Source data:
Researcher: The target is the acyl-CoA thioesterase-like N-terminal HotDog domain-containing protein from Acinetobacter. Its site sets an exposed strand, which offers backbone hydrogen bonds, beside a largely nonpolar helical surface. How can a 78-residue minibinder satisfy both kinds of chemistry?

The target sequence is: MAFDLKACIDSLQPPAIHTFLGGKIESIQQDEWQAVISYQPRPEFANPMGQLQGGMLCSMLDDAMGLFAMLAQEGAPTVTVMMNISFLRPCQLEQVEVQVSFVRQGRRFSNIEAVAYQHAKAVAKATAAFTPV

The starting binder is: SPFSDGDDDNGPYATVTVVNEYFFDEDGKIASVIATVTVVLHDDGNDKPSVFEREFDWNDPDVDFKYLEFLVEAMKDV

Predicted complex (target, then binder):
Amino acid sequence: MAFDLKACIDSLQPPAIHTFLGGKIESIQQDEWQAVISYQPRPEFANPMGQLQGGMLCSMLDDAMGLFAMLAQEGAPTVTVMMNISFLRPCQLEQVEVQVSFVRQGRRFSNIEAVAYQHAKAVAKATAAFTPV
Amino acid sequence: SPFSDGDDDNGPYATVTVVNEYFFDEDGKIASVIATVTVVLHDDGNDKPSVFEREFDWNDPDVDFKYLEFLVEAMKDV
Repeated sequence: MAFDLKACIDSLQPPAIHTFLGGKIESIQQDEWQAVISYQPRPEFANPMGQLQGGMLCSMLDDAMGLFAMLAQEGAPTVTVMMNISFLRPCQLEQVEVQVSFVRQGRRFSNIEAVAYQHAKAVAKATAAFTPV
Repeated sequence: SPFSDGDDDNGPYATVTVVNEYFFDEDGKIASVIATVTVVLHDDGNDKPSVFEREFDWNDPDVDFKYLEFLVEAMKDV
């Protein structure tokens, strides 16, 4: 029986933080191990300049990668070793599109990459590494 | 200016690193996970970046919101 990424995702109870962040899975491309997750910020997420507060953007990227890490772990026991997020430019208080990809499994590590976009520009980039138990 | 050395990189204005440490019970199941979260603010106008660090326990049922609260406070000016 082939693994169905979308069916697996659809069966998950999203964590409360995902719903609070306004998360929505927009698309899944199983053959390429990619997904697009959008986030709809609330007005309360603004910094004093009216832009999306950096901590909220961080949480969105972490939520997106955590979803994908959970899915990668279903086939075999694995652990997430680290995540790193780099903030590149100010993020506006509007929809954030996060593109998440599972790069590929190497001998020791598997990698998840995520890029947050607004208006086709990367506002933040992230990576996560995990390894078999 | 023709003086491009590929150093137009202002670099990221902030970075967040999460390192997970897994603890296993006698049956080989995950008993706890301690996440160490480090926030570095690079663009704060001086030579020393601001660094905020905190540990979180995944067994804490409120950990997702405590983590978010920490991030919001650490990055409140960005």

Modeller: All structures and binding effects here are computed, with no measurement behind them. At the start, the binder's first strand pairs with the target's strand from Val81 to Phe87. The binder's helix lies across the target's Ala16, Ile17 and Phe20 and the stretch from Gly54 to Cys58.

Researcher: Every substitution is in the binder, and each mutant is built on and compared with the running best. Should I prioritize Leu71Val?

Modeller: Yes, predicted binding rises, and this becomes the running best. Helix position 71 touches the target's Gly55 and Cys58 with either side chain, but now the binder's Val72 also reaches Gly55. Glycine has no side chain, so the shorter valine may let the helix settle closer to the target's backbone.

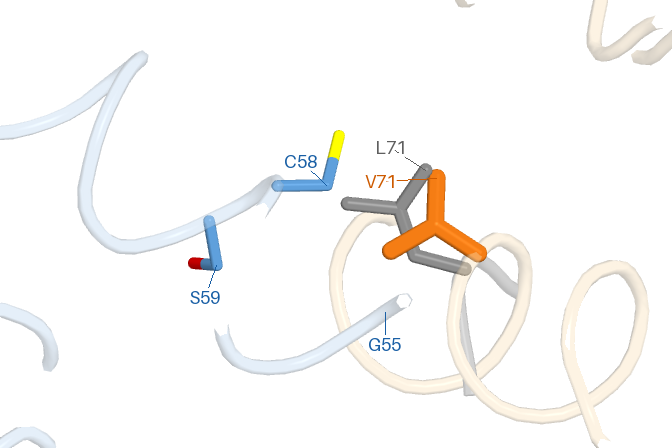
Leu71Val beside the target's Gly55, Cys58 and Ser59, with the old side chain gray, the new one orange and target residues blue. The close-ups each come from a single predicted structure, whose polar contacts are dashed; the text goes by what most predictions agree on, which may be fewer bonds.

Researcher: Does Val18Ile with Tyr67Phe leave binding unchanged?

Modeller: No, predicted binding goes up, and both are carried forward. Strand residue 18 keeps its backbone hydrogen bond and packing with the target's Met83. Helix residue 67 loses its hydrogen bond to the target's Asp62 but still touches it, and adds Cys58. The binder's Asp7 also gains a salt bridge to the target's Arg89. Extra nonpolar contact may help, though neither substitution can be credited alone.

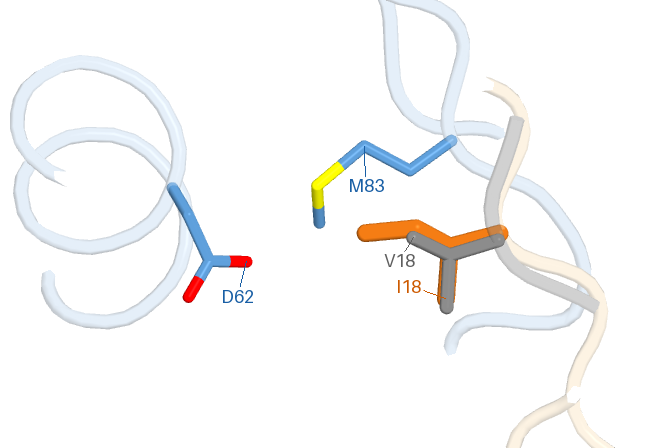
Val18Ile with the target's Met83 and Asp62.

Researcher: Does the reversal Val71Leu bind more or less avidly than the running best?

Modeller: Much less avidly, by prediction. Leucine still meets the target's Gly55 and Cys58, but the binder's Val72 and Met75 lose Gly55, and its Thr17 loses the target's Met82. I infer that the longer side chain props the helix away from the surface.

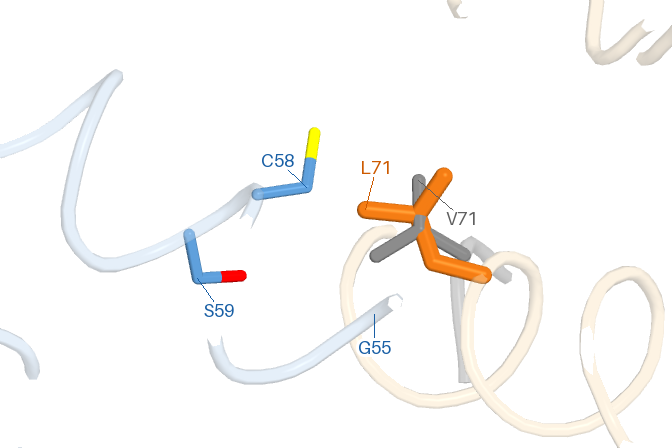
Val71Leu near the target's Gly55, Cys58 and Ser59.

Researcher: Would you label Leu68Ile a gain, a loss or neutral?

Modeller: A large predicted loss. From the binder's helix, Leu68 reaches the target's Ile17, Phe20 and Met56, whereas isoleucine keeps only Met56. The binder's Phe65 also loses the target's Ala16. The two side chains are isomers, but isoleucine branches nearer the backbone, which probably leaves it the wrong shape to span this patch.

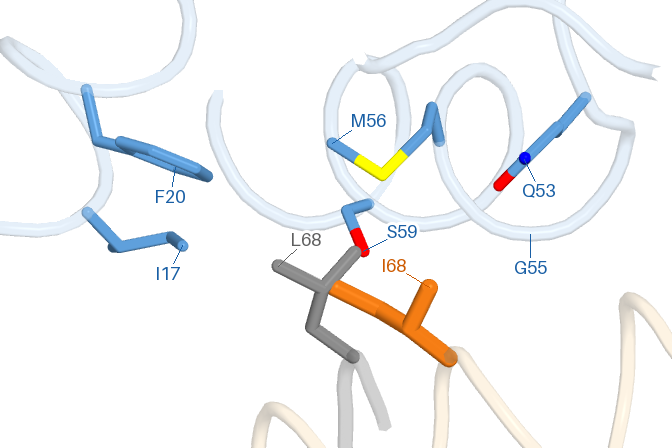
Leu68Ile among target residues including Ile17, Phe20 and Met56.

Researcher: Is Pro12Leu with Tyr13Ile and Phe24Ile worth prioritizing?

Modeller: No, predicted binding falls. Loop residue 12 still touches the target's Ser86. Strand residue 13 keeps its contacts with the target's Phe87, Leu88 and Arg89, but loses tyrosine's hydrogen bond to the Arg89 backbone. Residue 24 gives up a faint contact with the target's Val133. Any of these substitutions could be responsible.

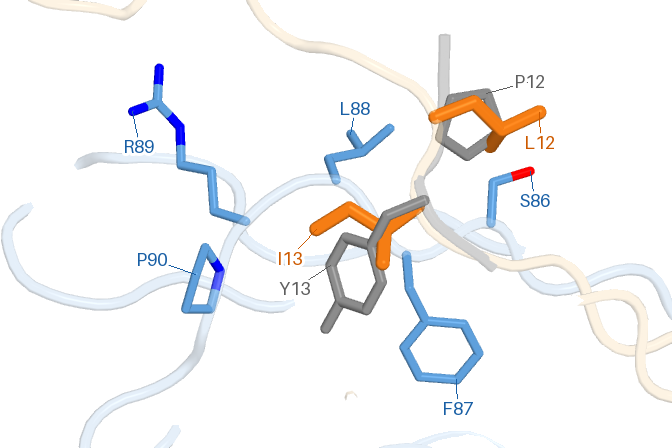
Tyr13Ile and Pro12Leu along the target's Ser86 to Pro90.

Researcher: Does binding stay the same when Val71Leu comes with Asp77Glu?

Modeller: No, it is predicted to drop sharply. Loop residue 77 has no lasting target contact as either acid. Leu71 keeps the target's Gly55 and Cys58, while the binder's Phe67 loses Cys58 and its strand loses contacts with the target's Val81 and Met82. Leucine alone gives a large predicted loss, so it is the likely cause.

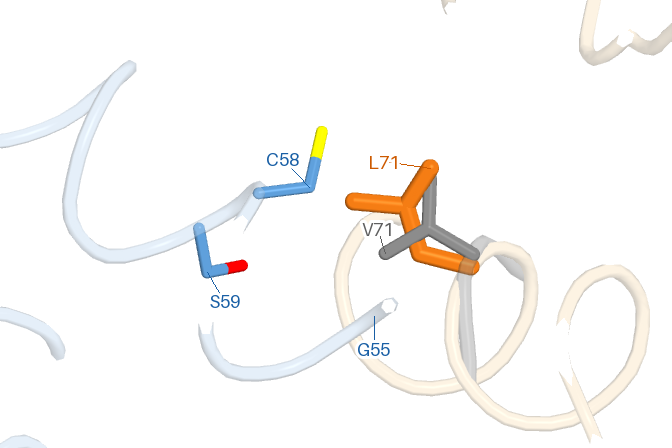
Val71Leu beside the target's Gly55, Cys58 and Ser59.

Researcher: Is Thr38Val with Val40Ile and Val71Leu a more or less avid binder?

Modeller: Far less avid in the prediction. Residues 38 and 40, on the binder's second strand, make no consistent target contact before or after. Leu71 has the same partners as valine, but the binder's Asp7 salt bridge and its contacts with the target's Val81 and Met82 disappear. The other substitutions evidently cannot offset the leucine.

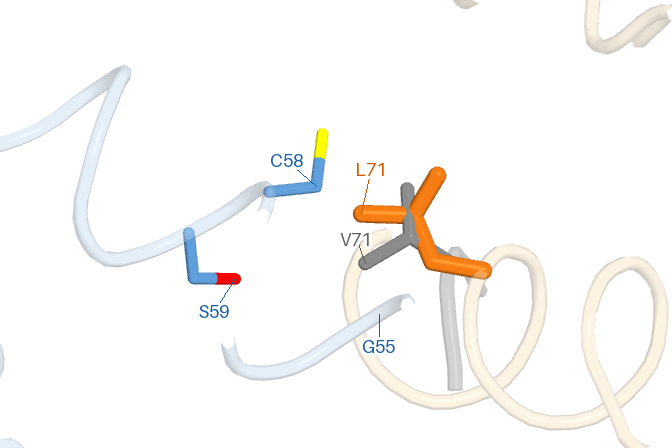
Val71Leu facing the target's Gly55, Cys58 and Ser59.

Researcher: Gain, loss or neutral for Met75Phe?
--
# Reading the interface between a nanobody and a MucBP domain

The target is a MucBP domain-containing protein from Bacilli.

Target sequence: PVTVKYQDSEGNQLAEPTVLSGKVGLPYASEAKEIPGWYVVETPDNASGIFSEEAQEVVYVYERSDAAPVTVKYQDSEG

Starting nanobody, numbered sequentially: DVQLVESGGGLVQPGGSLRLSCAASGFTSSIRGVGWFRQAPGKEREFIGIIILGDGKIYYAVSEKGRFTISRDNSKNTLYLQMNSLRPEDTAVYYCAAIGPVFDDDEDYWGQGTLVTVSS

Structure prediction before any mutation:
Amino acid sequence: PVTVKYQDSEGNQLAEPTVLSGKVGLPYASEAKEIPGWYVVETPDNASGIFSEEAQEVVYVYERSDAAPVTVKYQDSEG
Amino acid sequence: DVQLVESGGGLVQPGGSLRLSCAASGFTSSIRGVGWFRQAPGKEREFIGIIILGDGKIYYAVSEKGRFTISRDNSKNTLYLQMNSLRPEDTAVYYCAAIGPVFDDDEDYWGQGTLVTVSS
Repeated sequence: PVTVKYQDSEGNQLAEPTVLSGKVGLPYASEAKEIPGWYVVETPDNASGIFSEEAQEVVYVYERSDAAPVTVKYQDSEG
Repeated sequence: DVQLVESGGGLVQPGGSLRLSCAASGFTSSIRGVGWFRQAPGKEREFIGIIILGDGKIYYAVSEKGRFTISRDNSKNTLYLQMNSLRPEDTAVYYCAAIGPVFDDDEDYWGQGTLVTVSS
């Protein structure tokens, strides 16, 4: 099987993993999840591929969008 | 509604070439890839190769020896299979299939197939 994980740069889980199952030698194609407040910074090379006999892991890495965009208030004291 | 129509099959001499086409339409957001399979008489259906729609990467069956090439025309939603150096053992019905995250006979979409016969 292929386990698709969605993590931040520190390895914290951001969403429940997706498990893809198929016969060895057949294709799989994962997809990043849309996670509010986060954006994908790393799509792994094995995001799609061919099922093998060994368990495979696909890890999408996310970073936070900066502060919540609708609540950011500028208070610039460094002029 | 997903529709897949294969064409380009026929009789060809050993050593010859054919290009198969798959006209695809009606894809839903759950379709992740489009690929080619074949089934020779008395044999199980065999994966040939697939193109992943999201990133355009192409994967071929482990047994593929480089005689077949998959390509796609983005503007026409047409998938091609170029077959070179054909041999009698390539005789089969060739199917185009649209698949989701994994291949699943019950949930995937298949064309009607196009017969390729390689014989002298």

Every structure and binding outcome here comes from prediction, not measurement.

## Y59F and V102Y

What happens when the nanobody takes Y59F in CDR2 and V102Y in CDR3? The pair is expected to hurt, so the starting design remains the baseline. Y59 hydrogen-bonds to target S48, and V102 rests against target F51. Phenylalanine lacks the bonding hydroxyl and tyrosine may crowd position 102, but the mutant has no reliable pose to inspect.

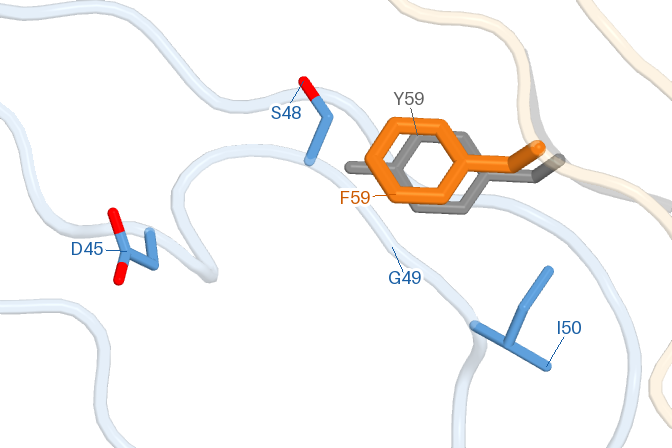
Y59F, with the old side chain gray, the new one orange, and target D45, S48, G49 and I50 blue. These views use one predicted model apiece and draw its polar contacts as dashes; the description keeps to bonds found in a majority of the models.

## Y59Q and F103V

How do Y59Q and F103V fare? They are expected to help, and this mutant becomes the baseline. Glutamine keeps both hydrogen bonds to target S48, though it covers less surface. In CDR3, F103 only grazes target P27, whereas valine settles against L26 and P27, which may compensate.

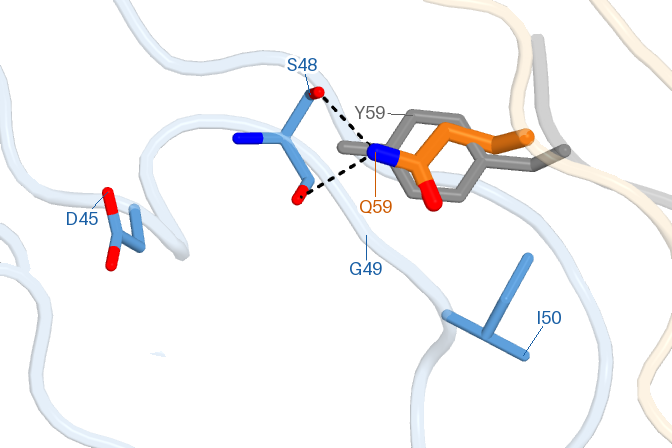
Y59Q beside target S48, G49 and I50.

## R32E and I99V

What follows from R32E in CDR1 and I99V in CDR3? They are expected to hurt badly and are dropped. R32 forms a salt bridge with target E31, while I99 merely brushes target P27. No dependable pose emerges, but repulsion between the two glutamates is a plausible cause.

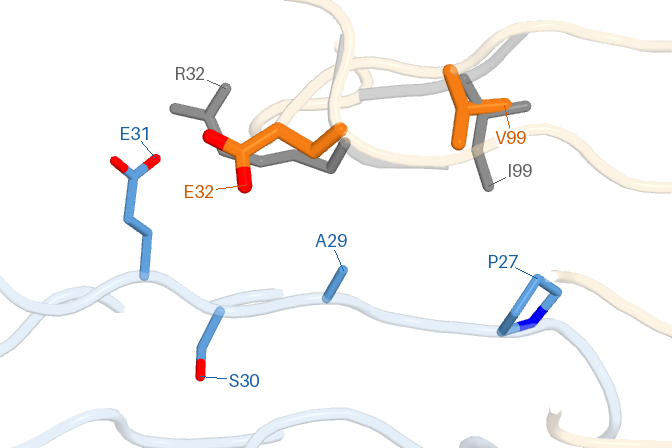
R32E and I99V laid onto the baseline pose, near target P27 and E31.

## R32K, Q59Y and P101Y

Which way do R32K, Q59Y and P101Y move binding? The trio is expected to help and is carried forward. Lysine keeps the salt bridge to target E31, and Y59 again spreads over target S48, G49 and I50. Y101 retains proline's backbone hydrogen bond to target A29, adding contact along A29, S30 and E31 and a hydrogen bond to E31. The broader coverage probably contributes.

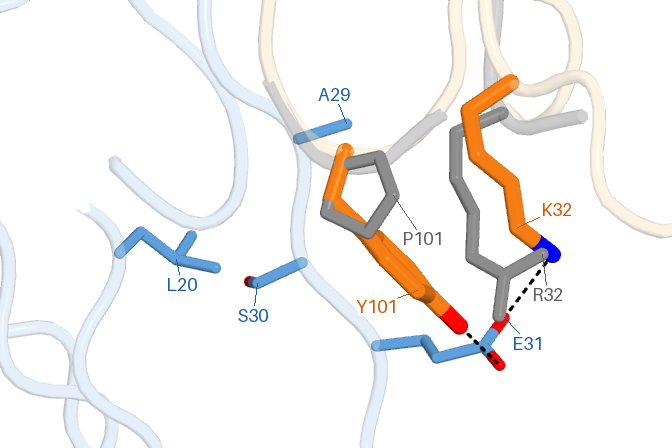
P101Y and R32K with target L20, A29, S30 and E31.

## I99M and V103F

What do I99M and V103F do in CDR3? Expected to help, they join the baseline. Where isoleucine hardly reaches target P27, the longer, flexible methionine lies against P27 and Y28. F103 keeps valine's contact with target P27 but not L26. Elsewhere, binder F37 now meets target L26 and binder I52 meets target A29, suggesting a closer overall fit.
...
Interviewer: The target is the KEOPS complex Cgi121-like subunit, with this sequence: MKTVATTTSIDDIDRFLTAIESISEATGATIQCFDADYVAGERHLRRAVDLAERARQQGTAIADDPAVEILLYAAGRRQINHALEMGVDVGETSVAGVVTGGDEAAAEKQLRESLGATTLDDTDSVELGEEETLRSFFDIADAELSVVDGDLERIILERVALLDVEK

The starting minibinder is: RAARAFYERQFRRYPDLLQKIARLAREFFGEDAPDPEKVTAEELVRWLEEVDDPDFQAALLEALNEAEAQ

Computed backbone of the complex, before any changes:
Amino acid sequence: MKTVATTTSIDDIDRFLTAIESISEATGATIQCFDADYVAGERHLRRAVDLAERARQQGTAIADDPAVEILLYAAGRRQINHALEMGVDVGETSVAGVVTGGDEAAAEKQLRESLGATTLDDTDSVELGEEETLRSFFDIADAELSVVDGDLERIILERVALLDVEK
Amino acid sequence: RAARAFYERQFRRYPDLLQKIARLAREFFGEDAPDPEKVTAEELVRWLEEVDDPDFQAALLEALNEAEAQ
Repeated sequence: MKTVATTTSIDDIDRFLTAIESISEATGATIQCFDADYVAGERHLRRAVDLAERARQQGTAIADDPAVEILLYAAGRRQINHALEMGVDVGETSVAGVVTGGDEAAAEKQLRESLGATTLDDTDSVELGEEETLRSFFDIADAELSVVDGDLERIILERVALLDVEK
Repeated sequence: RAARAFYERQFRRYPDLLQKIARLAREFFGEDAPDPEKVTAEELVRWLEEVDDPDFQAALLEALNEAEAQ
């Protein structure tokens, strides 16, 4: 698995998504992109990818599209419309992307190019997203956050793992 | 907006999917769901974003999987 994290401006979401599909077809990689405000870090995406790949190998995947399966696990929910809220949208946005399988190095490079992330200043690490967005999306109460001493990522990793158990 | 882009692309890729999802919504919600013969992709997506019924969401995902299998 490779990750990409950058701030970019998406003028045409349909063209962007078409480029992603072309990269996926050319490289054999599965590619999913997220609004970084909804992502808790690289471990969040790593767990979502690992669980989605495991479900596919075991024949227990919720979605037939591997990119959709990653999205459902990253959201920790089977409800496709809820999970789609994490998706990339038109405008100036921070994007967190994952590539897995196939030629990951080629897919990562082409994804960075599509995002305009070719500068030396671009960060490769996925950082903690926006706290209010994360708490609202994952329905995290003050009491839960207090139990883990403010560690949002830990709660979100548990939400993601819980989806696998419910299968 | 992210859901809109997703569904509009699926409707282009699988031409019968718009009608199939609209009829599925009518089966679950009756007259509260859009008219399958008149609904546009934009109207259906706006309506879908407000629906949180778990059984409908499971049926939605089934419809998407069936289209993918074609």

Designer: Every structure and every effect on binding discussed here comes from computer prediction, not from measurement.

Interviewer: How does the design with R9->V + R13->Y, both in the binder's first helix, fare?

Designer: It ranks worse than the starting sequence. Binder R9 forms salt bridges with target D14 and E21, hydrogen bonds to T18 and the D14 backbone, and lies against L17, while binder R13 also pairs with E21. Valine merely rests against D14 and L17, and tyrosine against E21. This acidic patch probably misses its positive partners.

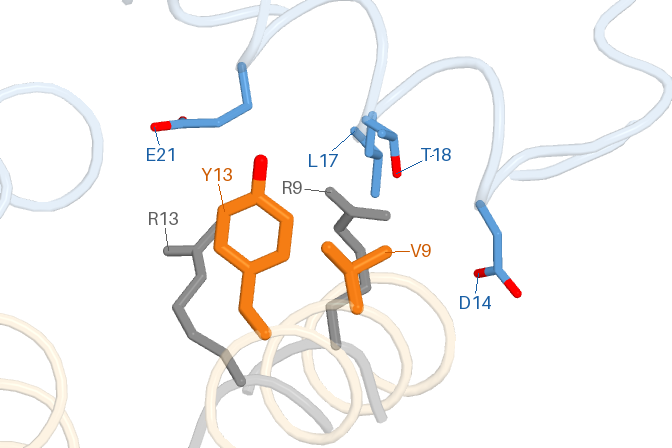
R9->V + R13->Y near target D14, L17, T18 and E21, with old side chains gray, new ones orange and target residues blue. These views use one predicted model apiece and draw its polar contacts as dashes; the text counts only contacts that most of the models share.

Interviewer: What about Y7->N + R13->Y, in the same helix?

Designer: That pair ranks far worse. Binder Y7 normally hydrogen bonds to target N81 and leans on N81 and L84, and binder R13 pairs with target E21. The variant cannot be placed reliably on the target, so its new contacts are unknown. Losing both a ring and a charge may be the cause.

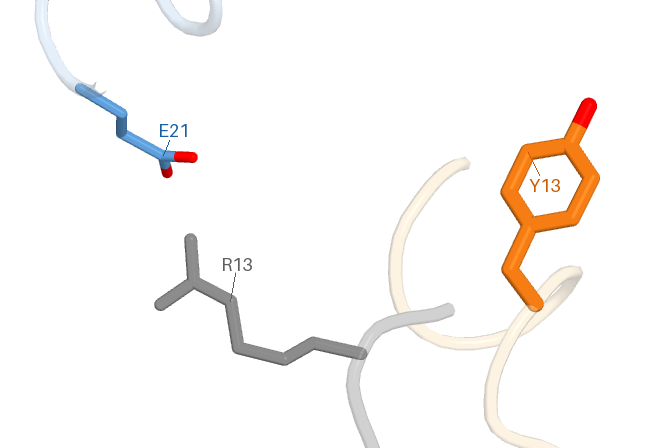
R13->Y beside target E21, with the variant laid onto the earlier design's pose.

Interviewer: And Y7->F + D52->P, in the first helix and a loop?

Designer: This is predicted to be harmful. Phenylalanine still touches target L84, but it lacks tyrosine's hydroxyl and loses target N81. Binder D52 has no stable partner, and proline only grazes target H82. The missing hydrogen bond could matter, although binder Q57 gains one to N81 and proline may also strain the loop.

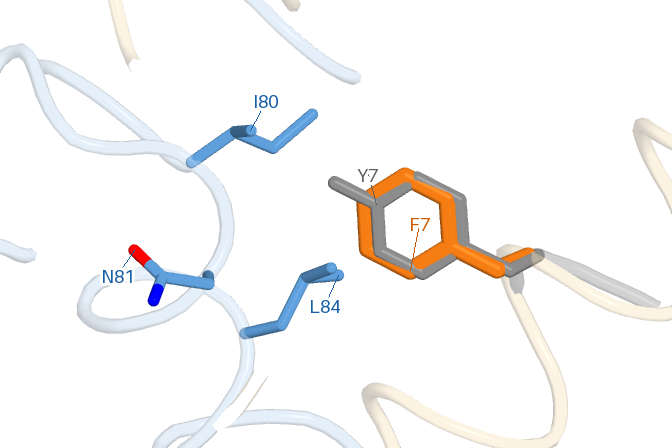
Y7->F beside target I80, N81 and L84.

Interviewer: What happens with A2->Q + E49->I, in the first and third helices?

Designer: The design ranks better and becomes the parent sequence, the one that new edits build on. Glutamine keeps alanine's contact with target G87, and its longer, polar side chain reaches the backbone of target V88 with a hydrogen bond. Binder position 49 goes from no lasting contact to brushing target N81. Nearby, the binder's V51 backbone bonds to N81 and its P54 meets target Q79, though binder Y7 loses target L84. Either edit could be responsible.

- Exercise aim
Would you restate, exactly and with no pictures, the lines of the entries above from the one containing "Modeller: Much less" through the one containing "Modeller: No, it"?

- Task response
Modeller: Much less avidly, by prediction. Leucine still meets the target's Gly55 and Cys58, but the binder's Val72 and Met75 lose Gly55, and its Thr17 loses the target's Met82. I infer that the longer side chain props the helix away from the surface.

Val71Leu near the target's Gly55, Cys58 and Ser59.

Researcher: Would you label Leu68Ile a gain, a loss or neutral?

Modeller: A large predicted loss. From the binder's helix, Leu68 reaches the target's Ile17, Phe20 and Met56, whereas isoleucine keeps only Met56. The binder's Phe65 also loses the target's Ala16. The two side chains are isomers, but isoleucine branches nearer the backbone, which probably leaves it the wrong shape to span this patch.

Leu68Ile among target residues including Ile17, Phe20 and Met56.

Researcher: Is Pro12Leu with Tyr13Ile and Phe24Ile worth prioritizing?

Modeller: No, predicted binding falls. Loop residue 12 still touches the target's Ser86. Strand residue 13 keeps its contacts with the target's Phe87, Leu88 and Arg89, but loses tyrosine's hydrogen bond to the Arg89 backbone. Residue 24 gives up a faint contact with the target's Val133. Any of these substitutions could be responsible.

Tyr13Ile and Pro12Leu along the target's Ser86 to Pro90.

Researcher: Does binding stay the same when Val71Leu comes with Asp77Glu?

Modeller: No, it is predicted to drop sharply. Loop residue 77 has no lasting target contact as either acid. Leu71 keeps the target's Gly55 and Cys58, while the binder's Phe67 loses Cys58 and its strand loses contacts with the target's Val81 and Met82. Leucine alone gives a large predicted loss, so it is the likely cause.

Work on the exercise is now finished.